帯津:今、代替医療・統合医学へと向かう世界の流れができていますが、これはもう逆戻りする ことはないと思います。患者さんたちがホリスティックを求めているし、ホリスティックを理解する世代の人たちも増えてきましたからね。それに対して医師 会・医学会・マスコミなどには保守的な面が見られますが、それも少しずつ変わってきているように感じます。
このように代替・統合という流れが出てきたことは、ホリスティック医学を目指す者にとってもありがたいことです。なぜなら、統合医学の先にホリスティック医学がある、つまり統合医学はホリスティック医学の前段階だと考えられるからです。

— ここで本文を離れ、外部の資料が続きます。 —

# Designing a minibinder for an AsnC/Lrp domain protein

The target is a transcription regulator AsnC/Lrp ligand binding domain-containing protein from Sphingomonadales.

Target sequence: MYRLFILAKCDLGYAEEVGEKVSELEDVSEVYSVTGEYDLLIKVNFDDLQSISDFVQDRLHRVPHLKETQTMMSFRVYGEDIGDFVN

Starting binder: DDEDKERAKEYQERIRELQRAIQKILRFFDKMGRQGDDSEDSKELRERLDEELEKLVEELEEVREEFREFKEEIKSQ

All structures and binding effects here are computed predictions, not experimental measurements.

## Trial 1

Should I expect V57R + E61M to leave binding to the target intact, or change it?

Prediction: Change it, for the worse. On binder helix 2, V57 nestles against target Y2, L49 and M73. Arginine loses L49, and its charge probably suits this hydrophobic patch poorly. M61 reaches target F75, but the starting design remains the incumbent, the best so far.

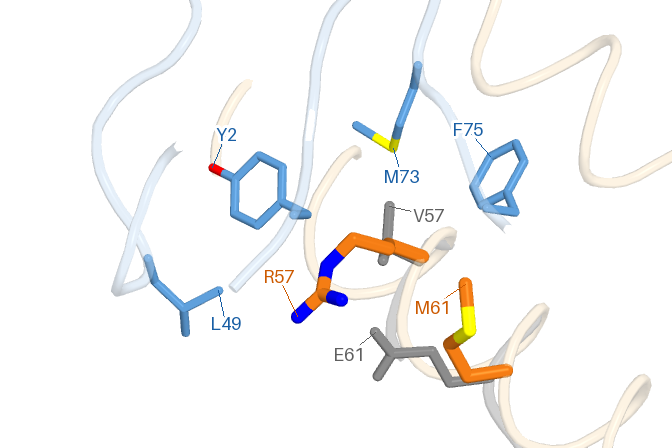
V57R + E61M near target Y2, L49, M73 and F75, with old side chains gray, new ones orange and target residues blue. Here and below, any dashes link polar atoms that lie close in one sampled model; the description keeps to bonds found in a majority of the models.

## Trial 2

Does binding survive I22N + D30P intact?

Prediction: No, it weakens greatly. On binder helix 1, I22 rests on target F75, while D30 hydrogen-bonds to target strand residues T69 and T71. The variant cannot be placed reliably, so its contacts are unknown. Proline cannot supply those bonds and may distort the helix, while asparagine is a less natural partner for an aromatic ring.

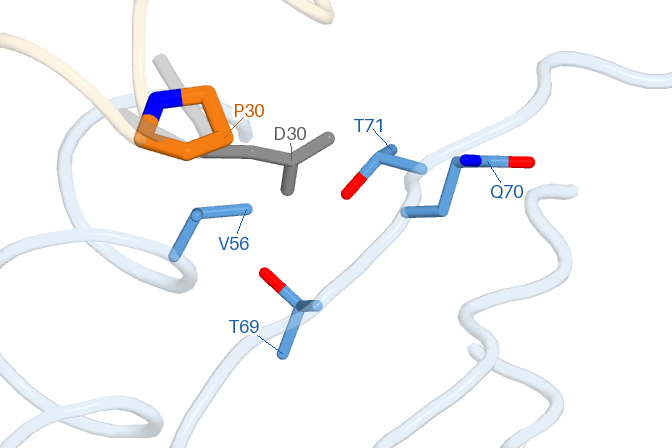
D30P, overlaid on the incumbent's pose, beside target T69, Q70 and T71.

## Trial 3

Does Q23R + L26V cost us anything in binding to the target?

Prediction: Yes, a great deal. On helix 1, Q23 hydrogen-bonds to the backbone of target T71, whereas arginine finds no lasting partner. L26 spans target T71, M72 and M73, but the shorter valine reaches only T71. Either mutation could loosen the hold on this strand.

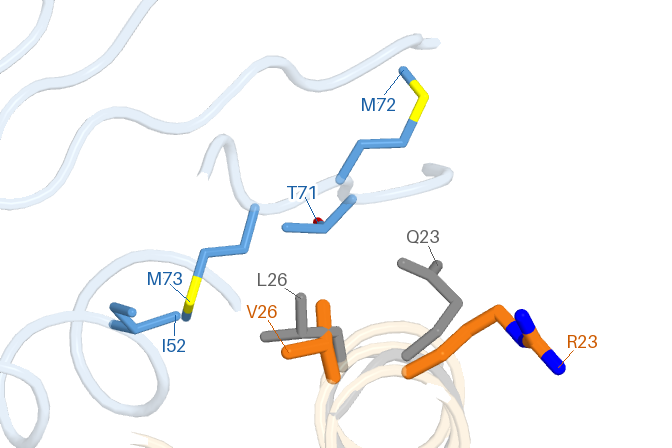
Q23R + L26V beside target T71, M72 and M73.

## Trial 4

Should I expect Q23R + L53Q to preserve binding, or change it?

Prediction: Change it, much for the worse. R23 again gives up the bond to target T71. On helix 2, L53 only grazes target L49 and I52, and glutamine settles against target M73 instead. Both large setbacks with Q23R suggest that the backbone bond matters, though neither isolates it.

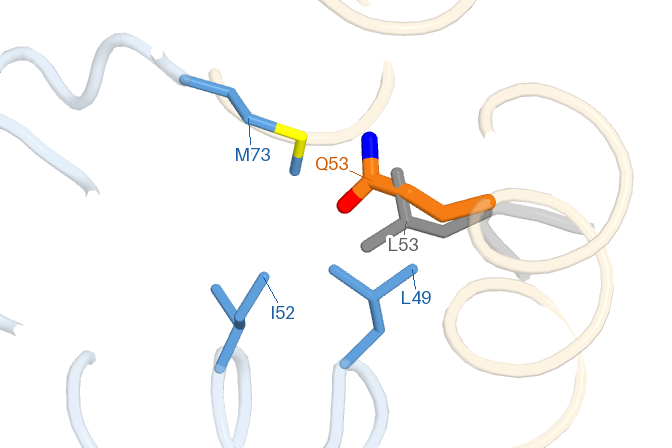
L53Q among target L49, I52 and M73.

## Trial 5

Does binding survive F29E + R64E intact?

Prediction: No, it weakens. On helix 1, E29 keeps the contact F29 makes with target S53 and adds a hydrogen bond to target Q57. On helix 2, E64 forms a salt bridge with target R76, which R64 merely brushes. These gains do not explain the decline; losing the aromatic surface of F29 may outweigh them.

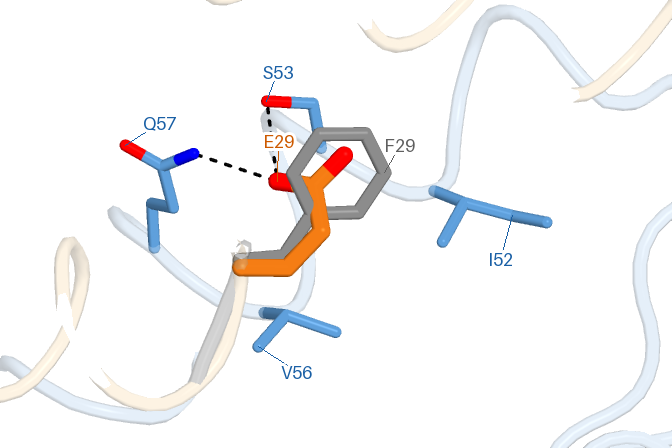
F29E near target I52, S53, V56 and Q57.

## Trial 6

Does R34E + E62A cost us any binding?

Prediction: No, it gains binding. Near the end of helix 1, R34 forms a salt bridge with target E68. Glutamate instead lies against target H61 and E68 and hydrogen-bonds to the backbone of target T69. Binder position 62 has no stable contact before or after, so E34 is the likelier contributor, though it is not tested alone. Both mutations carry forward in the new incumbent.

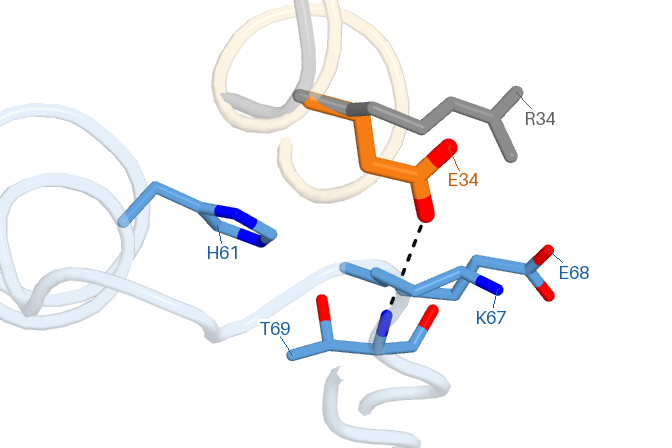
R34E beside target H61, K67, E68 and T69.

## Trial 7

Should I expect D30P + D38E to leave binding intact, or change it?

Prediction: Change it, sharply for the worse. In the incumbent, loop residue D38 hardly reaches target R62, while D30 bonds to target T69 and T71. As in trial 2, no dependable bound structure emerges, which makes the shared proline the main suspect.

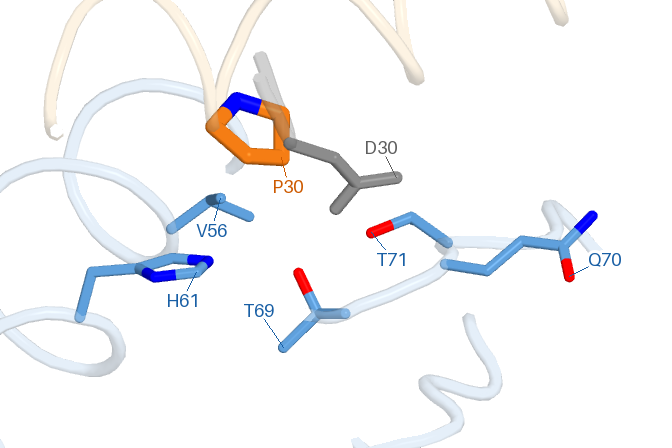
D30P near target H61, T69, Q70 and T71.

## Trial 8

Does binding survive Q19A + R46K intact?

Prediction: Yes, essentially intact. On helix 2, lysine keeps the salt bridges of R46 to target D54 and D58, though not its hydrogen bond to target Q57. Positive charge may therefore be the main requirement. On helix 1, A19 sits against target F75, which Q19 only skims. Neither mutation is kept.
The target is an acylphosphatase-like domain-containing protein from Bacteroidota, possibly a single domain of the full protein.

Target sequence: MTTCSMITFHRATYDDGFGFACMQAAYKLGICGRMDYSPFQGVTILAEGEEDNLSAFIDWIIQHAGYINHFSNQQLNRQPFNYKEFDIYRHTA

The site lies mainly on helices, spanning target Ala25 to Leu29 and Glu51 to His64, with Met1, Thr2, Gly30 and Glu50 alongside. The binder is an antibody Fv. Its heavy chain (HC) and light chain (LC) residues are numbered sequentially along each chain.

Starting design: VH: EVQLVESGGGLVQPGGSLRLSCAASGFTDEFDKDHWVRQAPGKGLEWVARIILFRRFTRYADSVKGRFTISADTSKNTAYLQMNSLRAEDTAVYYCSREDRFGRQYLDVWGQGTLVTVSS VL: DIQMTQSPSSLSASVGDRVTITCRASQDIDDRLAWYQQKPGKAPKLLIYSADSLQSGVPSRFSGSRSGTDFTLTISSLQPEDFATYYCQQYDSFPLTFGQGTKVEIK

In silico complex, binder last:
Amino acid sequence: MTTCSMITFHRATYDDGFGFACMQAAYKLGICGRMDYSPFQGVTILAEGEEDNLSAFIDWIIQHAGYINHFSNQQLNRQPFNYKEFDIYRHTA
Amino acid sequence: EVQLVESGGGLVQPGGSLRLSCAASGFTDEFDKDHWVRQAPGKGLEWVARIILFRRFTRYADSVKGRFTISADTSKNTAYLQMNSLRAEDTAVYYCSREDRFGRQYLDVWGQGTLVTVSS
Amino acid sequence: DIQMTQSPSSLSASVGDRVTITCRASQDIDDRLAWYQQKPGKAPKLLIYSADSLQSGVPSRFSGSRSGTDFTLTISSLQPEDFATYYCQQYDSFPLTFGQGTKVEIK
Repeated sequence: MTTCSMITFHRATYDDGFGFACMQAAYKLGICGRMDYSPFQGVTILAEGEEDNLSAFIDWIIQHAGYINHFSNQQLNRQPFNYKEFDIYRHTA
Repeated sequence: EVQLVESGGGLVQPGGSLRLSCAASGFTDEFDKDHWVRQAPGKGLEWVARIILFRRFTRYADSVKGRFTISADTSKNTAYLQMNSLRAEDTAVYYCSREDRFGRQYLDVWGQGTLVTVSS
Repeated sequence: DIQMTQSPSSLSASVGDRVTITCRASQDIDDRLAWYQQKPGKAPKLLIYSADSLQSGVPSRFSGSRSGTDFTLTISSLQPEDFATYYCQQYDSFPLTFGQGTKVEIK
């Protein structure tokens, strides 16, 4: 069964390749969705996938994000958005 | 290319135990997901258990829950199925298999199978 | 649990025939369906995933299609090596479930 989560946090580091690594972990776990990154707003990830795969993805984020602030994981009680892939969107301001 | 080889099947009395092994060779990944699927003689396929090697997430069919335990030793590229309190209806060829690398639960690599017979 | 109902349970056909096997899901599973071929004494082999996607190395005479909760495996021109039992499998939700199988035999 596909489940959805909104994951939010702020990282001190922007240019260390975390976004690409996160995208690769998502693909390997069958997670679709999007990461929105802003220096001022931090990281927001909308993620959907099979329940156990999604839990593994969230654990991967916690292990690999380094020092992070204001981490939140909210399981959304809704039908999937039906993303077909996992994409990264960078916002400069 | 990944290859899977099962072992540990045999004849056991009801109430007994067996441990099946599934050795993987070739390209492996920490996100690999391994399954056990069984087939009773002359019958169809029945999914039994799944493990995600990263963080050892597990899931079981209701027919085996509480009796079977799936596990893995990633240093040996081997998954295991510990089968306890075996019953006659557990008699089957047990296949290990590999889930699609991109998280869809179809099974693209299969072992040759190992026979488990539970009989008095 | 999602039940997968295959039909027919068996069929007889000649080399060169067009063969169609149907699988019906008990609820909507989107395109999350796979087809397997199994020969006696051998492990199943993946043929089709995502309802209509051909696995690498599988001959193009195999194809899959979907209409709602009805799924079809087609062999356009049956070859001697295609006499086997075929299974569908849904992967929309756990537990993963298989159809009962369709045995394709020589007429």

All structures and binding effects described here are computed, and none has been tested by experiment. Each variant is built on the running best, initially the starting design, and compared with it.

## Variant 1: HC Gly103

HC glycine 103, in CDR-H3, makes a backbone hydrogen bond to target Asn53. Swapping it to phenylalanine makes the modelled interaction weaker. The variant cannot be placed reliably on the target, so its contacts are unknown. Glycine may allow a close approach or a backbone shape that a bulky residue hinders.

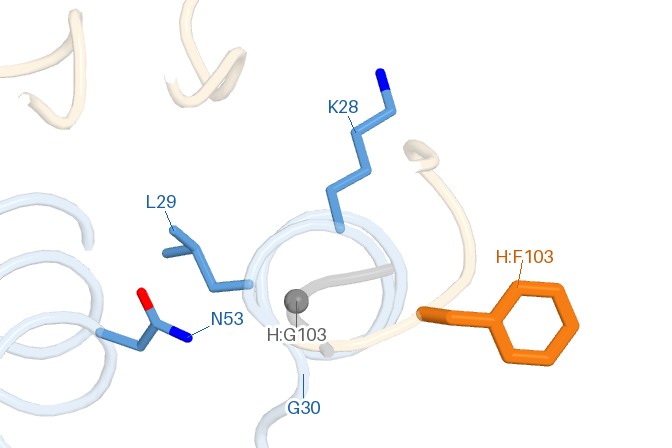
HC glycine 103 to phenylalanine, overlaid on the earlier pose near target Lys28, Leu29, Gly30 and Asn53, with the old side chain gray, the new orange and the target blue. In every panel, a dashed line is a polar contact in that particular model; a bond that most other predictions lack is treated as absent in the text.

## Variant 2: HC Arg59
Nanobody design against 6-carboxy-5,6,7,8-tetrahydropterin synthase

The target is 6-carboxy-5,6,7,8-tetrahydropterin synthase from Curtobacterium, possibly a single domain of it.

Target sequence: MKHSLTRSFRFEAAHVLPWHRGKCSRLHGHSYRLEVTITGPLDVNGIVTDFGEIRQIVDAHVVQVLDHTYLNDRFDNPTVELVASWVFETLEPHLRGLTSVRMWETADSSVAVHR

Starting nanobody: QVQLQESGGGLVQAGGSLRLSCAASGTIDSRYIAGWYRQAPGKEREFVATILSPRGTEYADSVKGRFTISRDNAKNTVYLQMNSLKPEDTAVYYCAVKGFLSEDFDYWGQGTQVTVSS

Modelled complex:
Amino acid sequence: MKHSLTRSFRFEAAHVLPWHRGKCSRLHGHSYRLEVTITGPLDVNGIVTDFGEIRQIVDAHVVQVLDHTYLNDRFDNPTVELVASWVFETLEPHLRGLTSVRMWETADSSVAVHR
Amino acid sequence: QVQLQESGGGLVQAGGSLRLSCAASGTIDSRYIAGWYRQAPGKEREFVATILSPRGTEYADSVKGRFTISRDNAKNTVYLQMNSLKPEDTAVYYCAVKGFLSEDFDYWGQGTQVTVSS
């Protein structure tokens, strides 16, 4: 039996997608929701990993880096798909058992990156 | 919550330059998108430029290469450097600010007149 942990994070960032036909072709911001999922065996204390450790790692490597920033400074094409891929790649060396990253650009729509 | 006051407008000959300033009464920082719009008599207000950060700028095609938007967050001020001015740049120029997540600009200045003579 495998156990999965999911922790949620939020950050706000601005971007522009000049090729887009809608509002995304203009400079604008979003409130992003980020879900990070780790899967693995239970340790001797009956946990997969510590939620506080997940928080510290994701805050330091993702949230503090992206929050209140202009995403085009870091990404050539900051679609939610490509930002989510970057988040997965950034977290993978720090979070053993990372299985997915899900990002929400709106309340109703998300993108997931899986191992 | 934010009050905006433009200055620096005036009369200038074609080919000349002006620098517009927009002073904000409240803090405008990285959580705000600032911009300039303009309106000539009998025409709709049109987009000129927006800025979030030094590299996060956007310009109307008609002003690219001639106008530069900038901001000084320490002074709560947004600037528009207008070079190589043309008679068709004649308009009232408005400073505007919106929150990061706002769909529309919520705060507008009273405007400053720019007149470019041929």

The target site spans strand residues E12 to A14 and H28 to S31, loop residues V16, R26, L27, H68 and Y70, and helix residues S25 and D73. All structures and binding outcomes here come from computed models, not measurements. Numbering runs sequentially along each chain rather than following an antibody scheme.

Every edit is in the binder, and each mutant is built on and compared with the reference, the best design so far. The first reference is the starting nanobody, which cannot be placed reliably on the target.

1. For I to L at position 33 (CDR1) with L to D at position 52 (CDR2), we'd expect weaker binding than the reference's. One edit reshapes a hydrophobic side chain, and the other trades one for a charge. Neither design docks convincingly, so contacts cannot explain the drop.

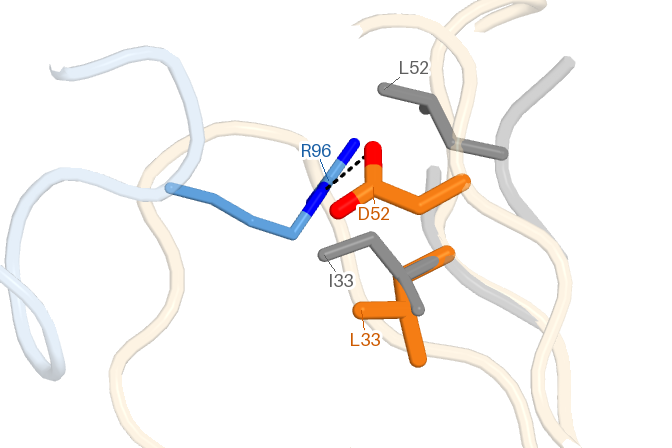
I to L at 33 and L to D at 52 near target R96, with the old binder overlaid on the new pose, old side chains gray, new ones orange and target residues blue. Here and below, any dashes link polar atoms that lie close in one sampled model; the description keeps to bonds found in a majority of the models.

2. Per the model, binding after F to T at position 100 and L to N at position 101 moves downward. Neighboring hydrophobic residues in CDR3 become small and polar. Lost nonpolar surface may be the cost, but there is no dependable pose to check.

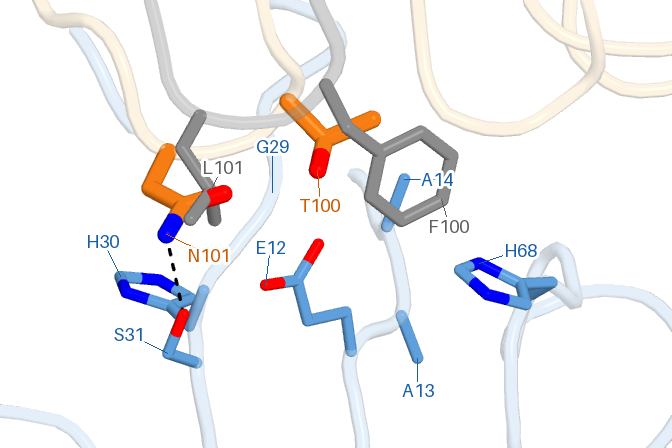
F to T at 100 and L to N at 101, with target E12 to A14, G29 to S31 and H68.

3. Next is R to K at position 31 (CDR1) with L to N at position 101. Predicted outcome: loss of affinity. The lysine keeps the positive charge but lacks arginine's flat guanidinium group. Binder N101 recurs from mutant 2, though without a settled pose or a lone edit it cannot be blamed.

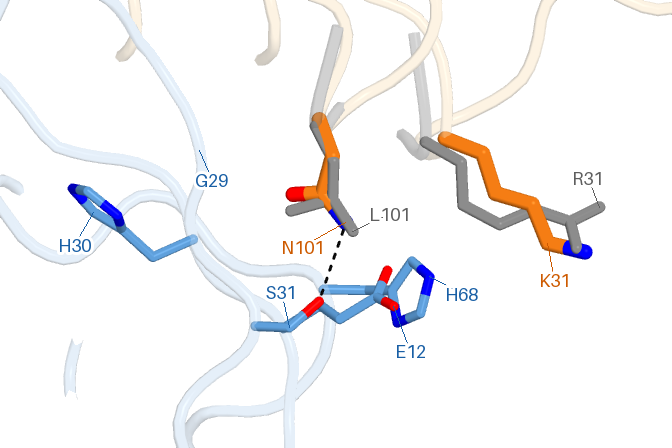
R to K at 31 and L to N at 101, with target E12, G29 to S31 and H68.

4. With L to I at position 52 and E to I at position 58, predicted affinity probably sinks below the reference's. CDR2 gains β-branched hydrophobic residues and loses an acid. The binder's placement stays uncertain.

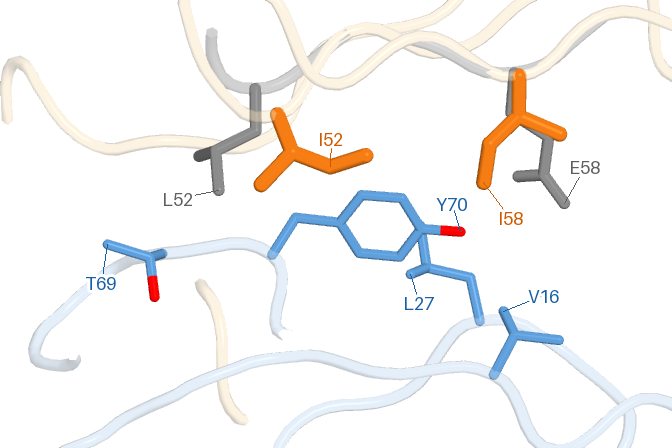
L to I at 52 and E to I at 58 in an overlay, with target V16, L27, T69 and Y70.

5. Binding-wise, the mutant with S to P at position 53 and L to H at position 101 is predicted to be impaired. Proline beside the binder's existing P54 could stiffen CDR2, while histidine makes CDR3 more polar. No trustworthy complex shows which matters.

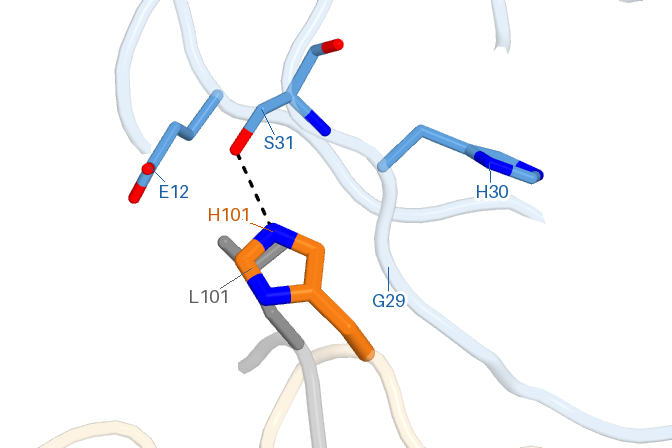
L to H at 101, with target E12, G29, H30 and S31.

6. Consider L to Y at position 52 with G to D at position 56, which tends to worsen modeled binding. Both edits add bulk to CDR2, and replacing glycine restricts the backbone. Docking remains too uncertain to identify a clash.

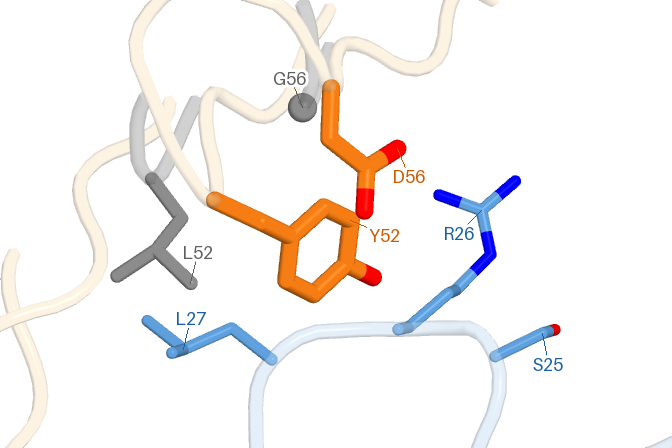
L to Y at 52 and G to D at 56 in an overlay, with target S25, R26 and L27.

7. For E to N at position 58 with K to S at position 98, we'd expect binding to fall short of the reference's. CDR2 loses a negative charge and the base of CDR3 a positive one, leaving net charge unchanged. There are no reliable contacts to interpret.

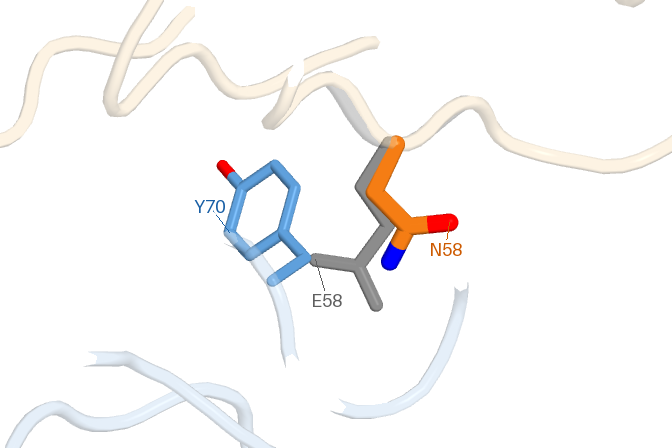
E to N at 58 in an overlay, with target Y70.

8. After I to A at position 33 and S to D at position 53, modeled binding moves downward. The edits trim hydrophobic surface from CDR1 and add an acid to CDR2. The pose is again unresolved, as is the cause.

現状では統合医学が花開くにもまだまだ時間がかかるでしょうが、統合医学が成就した暁には、世間の流れも一気にホリスティック医学の方向に進むでしょうね。

MC:そうした新しい時代を担っていく医療有資格者の皆様に、アドバイスをお願いします。

帯津:病院の「場」のエネルギーを高められる人になってください。 いくらホリスティック医学の方法論を確立しても、それを担う人間の志や覚悟がなければ、結局は良い「場」を作ることはできません。患者さんがその場に身を 置いただけで病気が良くなってしまう――そんな病院を作るためには、職員全員の志と、患者さんに対して決して諦めない覚悟が必要です。医師・看護師・心理 療法士・針灸士から事務系の職員まで、全員が一丸にならないといけません。
医師の仕事は命と命のぶつかりあいです。私は、ホリスティック=格闘技の医学だと思っています。相手の命の場に対して自分の命をぶつけて、そこで互いに一 体となっていくのです。だから医師や医療者の皆さんは、知識や頭脳だけでなく、格闘技をするためのパワーが必要です。腕力でも精神力でも何でもいいですか ら、パワーをつけてください。
そしてそのパワーを十分に発揮するために、患者さんと同じ目線に立つように心がけてください。哲学者の中村雄二郎さんは「癒しをする者はすべからくヴァル ネラブル(vulnerable)でなければならない」と書いています。要するに、相手の痛みを理解するためには相手と同じ目線に立たなければならない、 と言うのですね。患者さんを上から見下ろして解った気になっているようではだめです。
そして最後に、自分の死から目をそむけないでください。メメントモリ=死を想え、というラテン語がありますよね。パワフルでありヴァルネラブルであるためには、自分の死を遠ざけずに、むしろたぐり寄せられるようにならなければいけません。
パワフルとヴァルネラブルとメメントモリ、これら医療者の3条件を兼ねた人たちが集まれば、病院の「場」のエネルギーも高まっていくことでしょう。